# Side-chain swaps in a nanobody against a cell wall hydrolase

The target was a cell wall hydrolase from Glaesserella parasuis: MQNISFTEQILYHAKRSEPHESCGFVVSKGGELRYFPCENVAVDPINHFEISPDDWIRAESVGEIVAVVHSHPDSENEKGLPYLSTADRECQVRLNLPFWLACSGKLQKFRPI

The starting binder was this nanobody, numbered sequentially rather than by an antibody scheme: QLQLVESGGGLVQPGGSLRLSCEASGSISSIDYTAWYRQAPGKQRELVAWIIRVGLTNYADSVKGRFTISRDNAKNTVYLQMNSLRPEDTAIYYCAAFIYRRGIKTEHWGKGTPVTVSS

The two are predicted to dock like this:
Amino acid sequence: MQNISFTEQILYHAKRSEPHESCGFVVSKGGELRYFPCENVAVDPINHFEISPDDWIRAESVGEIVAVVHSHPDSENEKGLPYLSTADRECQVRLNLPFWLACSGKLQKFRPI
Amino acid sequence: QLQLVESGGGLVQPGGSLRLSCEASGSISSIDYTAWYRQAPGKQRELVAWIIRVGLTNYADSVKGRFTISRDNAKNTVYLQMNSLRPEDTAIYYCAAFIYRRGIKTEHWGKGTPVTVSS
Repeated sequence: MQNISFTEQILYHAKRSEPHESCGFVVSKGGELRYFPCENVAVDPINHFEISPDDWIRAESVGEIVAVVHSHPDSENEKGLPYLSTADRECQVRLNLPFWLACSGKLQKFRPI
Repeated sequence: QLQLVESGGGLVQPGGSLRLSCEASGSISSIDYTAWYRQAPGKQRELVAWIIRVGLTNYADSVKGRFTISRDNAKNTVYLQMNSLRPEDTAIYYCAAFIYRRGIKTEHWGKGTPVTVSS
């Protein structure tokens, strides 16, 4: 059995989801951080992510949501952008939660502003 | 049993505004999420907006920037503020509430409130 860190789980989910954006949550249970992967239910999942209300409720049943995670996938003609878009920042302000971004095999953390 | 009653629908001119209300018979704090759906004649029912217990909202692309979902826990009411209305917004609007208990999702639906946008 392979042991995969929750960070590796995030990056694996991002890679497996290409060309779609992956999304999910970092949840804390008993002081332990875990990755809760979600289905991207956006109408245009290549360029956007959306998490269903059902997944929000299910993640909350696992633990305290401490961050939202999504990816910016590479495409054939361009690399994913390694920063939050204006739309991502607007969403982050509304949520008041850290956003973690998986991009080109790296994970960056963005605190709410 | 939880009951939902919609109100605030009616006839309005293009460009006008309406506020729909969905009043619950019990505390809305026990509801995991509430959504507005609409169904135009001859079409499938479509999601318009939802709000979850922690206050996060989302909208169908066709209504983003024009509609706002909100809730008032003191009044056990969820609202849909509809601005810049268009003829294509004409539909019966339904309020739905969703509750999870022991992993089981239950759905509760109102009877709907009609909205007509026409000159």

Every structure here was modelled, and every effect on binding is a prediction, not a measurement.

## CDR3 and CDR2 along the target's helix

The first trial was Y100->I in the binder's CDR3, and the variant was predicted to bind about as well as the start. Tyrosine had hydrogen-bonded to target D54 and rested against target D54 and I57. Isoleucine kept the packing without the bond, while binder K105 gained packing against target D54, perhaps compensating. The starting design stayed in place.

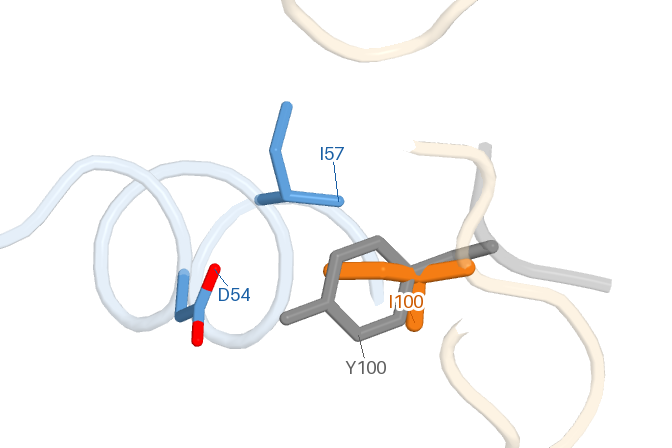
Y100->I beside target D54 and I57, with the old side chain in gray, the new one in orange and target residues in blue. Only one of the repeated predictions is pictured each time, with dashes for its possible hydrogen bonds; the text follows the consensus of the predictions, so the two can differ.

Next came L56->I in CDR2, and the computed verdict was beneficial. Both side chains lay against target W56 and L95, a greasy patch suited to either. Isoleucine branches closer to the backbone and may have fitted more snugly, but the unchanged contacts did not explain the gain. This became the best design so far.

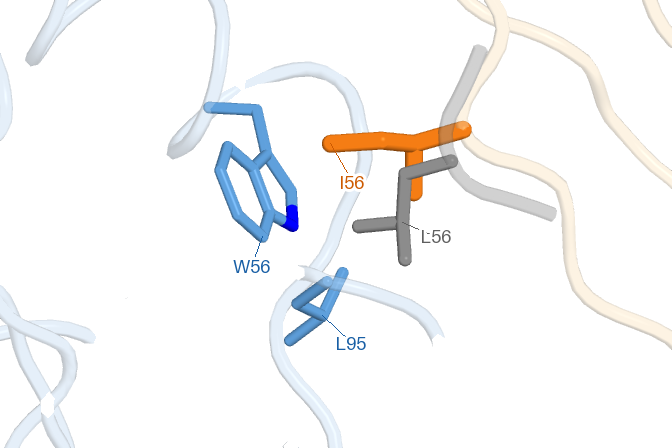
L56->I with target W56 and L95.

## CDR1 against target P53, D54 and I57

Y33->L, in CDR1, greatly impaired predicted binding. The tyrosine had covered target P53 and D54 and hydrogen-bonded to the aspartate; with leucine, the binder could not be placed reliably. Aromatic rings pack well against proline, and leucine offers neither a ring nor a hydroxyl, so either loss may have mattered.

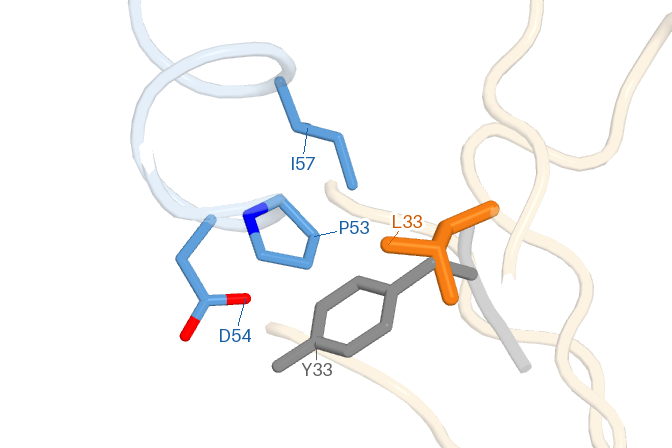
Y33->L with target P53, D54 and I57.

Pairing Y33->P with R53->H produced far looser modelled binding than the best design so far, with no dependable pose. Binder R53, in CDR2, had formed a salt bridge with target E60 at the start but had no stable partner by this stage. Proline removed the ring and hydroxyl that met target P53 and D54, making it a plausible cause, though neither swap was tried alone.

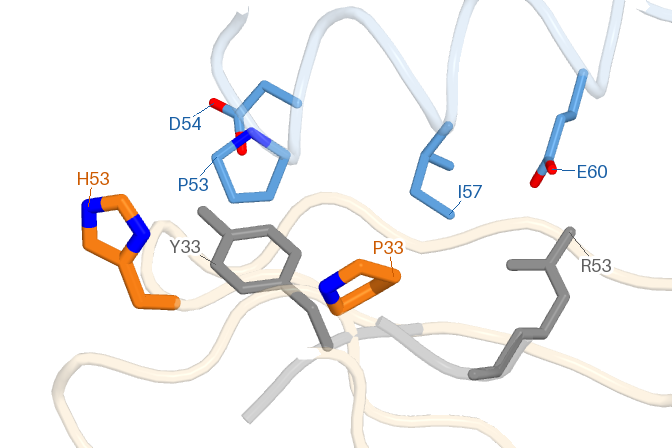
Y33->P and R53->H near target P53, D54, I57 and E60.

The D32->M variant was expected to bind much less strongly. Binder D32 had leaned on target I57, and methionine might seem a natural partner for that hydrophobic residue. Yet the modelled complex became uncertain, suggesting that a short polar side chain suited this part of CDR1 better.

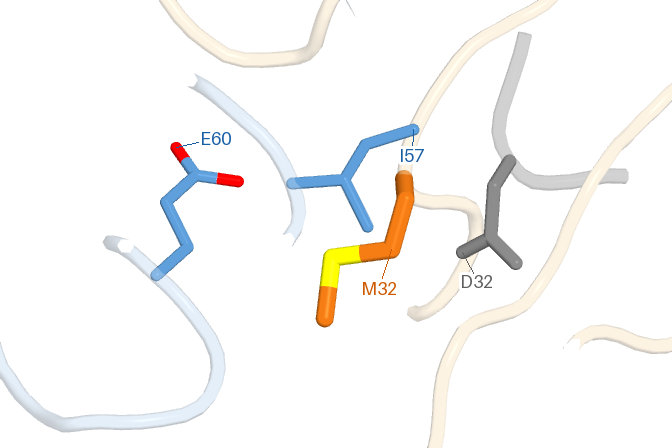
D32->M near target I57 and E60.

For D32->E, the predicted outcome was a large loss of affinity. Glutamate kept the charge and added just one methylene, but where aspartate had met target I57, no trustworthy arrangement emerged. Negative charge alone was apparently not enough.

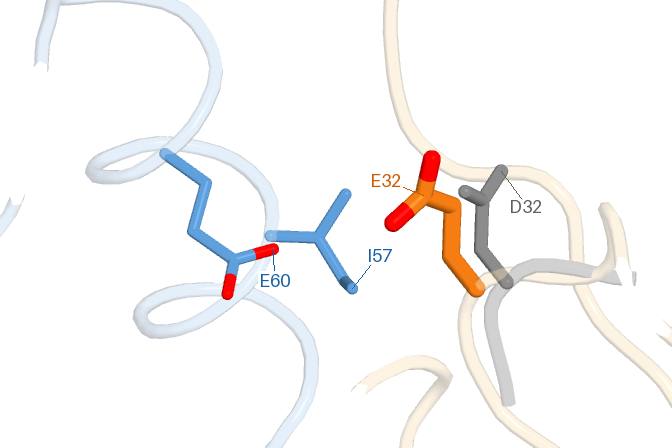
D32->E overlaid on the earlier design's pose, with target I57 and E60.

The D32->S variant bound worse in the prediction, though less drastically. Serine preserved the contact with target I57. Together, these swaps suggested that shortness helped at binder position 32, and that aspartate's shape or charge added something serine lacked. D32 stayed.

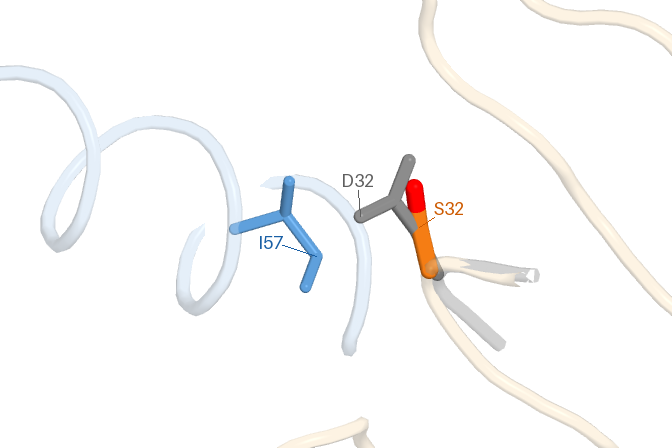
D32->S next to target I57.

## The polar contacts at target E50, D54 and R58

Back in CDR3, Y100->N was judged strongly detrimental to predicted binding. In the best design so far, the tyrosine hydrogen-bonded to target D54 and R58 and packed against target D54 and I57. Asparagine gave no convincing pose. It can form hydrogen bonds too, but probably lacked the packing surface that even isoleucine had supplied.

-=-=-

### Exercise details
A word-for-word copy of the entries above is what is needed, without any images.

### Answer section
# Side-chain swaps in a nanobody against a cell wall hydrolase

The target was a cell wall hydrolase from Glaesserella parasuis: MQNISFTEQILYHAKRSEPHESCGFVVSKGGELRYFPCENVAVDPINHFEISPDDWIRAESVGEIVAVVHSHPDSENEKGLPYLSTADRECQVRLNLPFWLACSGKLQKFRPI

The starting binder was this nanobody, numbered sequentially rather than by an antibody scheme: QLQLVESGGGLVQPGGSLRLSCEASGSISSIDYTAWYRQAPGKQRELVAWIIRVGLTNYADSVKGRFTISRDNAKNTVYLQMNSLRPEDTAIYYCAAFIYRRGIKTEHWGKGTPVTVSS

The two are predicted to dock like this:
Amino acid sequence: MQNISFTEQILYHAKRSEPHESCGFVVSKGGELRYFPCENVAVDPINHFEISPDDWIRAESVGEIVAVVHSHPDSENEKGLPYLSTADRECQVRLNLPFWLACSGKLQKFRPI
Amino acid sequence: QLQLVESGGGLVQPGGSLRLSCEASGSISSIDYTAWYRQAPGKQRELVAWIIRVGLTNYADSVKGRFTISRDNAKNTVYLQMNSLRPEDTAIYYCAAFIYRRGIKTEHWGKGTPVTVSS
Repeated sequence: MQNISFTEQILYHAKRSEPHESCGFVVSKGGELRYFPCENVAVDPINHFEISPDDWIRAESVGEIVAVVHSHPDSENEKGLPYLSTADRECQVRLNLPFWLACSGKLQKFRPI
Repeated sequence: QLQLVESGGGLVQPGGSLRLSCEASGSISSIDYTAWYRQAPGKQRELVAWIIRVGLTNYADSVKGRFTISRDNAKNTVYLQMNSLRPEDTAIYYCAAFIYRRGIKTEHWGKGTPVTVSS
């Protein structure tokens, strides 16, 4: 059995989801951080992510949501952008939660502003 | 049993505004999420907006920037503020509430409130 860190789980989910954006949550249970992967239910999942209300409720049943995670996938003609878009920042302000971004095999953390 | 009653629908001119209300018979704090759906004649029912217990909202692309979902826990009411209305917004609007208990999702639906946008 392979042991995969929750960070590796995030990056694996991002890679497996290409060309779609992956999304999910970092949840804390008993002081332990875990990755809760979600289905991207956006109408245009290549360029956007959306998490269903059902997944929000299910993640909350696992633990305290401490961050939202999504990816910016590479495409054939361009690399994913390694920063939050204006739309991502607007969403982050509304949520008041850290956003973690998986991009080109790296994970960056963005605190709410 | 939880009951939902919609109100605030009616006839309005293009460009006008309406506020729909969905009043619950019990505390809305026990509801995991509430959504507005609409169904135009001859079409499938479509999601318009939802709000979850922690206050996060989302909208169908066709209504983003024009509609706002909100809730008032003191009044056990969820609202849909509809601005810049268009003829294509004409539909019966339904309020739905969703509750999870022991992993089981239950759905509760109102009877709907009609909205007509026409000159």

Every structure here was modelled, and every effect on binding is a prediction, not a measurement.

## CDR3 and CDR2 along the target's helix

The first trial was Y100->I in the binder's CDR3, and the variant was predicted to bind about as well as the start. Tyrosine had hydrogen-bonded to target D54 and rested against target D54 and I57. Isoleucine kept the packing without the bond, while binder K105 gained packing against target D54, perhaps compensating. The starting design stayed in place.

Y100->I beside target D54 and I57, with the old side chain in gray, the new one in orange and target residues in blue. Only one of the repeated predictions is pictured each time, with dashes for its possible hydrogen bonds; the text follows the consensus of the predictions, so the two can differ.

Next came L56->I in CDR2, and the computed verdict was beneficial. Both side chains lay against target W56 and L95, a greasy patch suited to either. Isoleucine branches closer to the backbone and may have fitted more snugly, but the unchanged contacts did not explain the gain. This became the best design so far.

L56->I with target W56 and L95.

## CDR1 against target P53, D54 and I57

Y33->L, in CDR1, greatly impaired predicted binding. The tyrosine had covered target P53 and D54 and hydrogen-bonded to the aspartate; with leucine, the binder could not be placed reliably. Aromatic rings pack well against proline, and leucine offers neither a ring nor a hydroxyl, so either loss may have mattered.

Y33->L with target P53, D54 and I57.

Pairing Y33->P with R53->H produced far looser modelled binding than the best design so far, with no dependable pose. Binder R53, in CDR2, had formed a salt bridge with target E60 at the start but had no stable partner by this stage. Proline removed the ring and hydroxyl that met target P53 and D54, making it a plausible cause, though neither swap was tried alone.

Y33->P and R53->H near target P53, D54, I57 and E60.

The D32->M variant was expected to bind much less strongly. Binder D32 had leaned on target I57, and methionine might seem a natural partner for that hydrophobic residue. Yet the modelled complex became uncertain, suggesting that a short polar side chain suited this part of CDR1 better.

D32->M near target I57 and E60.

For D32->E, the predicted outcome was a large loss of affinity. Glutamate kept the charge and added just one methylene, but where aspartate had met target I57, no trustworthy arrangement emerged. Negative charge alone was apparently not enough.

D32->E overlaid on the earlier design's pose, with target I57 and E60.

The D32->S variant bound worse in the prediction, though less drastically. Serine preserved the contact with target I57. Together, these swaps suggested that shortness helped at binder position 32, and that aspartate's shape or charge added something serine lacked. D32 stayed.

D32->S next to target I57.

## The polar contacts at target E50, D54 and R58

Back in CDR3, Y100->N was judged strongly detrimental to predicted binding. In the best design so far, the tyrosine hydrogen-bonded to target D54 and R58 and packed against target D54 and I57. Asparagine gave no convincing pose. It can form hydrogen bonds too, but probably lacked the packing surface that even isoleucine had supplied.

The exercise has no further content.